Брезентовый тент сорвало, как лист, и он запорхал над волнами. (Это был превосходный брезент, надеюсь, кто-нибудь подобрал его и порадовался.) Банка Зверка-Шнырка закатилась под планшир, и всякий раз, как «Марской аркестр» нырял в ложбину между валами или взлетал на гребень волны, все пуговицы, подвязки, открывалки, гвозди и стеклянные бусы отчаянно гремели, Зверок-Шнырок кричал, что ему дурно, но мы ничем не могли ему помочь. Мы держались за что только можно и, поражённые ужасом, смотрели на меркнущее море.

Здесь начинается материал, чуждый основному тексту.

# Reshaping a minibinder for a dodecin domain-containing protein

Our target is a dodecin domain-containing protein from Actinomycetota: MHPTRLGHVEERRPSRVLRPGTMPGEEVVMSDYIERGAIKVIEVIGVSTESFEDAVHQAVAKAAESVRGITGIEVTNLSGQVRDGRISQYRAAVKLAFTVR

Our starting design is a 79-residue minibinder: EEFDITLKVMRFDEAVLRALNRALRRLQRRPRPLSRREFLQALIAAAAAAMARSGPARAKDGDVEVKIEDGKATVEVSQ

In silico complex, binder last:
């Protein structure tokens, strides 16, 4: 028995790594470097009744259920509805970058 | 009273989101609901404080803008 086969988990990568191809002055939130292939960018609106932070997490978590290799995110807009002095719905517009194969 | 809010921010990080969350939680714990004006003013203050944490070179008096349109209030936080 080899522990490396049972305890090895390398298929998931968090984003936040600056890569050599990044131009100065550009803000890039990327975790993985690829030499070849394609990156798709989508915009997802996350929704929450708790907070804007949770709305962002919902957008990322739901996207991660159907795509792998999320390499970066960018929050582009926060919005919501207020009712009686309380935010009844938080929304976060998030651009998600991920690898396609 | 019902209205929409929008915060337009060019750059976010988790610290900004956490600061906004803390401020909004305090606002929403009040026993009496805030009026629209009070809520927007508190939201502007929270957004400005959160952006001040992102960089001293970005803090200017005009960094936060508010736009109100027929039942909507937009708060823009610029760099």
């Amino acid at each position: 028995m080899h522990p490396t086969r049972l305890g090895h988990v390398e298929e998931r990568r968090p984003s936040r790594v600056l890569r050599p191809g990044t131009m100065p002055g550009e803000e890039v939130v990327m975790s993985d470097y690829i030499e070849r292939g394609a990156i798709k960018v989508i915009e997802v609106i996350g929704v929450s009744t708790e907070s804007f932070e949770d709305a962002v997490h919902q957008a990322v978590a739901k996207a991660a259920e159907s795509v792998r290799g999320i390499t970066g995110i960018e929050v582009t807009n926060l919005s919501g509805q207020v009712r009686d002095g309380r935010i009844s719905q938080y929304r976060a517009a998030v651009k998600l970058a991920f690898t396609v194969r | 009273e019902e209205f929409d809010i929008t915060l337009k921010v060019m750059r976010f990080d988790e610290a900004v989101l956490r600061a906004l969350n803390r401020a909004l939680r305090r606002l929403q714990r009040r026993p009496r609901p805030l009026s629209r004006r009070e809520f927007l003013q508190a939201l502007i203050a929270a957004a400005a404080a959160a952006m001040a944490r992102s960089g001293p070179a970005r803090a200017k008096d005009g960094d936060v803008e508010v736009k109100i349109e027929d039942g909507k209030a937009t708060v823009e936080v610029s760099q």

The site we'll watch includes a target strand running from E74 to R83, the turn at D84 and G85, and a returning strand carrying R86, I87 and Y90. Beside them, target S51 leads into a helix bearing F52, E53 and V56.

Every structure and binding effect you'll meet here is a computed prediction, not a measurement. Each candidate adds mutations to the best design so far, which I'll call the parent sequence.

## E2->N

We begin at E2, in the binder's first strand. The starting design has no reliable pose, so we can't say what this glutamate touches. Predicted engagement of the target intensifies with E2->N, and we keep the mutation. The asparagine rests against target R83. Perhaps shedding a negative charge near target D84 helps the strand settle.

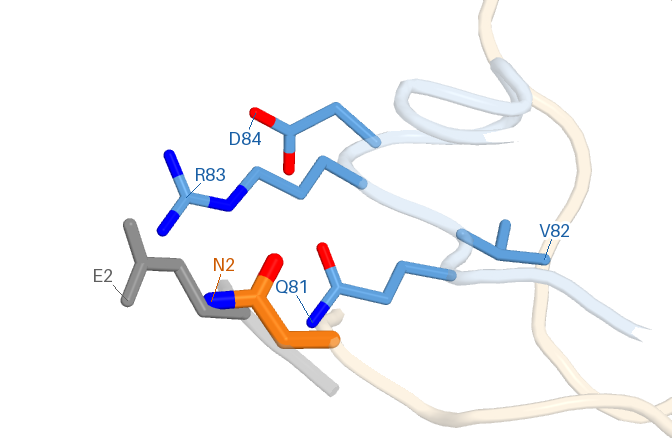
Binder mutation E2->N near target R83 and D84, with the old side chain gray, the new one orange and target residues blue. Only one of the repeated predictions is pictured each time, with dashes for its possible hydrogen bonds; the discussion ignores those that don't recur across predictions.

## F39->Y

Солнце исчезло. Горизонт исчез. Всё вокруг стало иным, чужим и враждебным. Клочья пены, мерцая, с шипением проносились мимо, за бортом был сплошь чёрный непостижимый хаос. Внезапно в ошеломляющем озарении я понял, что ничего не смыслю ни в море, ни в кораблях. Я воззвал к Фредриксону, но он не услышал меня, и я остался совершенно одинок и покинут, мне неоткуда было ждать помощи в этот бесспорно драматический апогей. Я не испытываю ни малейшей потребности преувеличивать страшную опасность, наоборот, дорогие читатели! Быть может, выжимать всё что можно из ужасной ситуации имеет смысл только тогда, когда есть зрители? Ну что ж, давайте приуменьшим опасность. Я подумал: если зажмурить глаза и притвориться перед собой, что тебя нет, что никто не вспомнит, что ты есть, то, быть может, всё кончится… Собственно говоря, ты-то тут ни при чём! Ты попал в эту передрягу по чистой случайности… И вот я зажмурился и сделался маленьким-маленьким и вновь и вновь повторял про себя, что ничего особенного не происходит. Я совсем-совсем маленький. Я сижу на качелях в саду Хемульши, и скоро мне предстоит хлебать овсяный суп…

 

— Послушай! — проревел Фредриксон, перекрывая гул шторма. — Они меньше!

Я не понял.

— Меньше! — крикнул он. — Волны куда меньше, чем в книжке с картинками!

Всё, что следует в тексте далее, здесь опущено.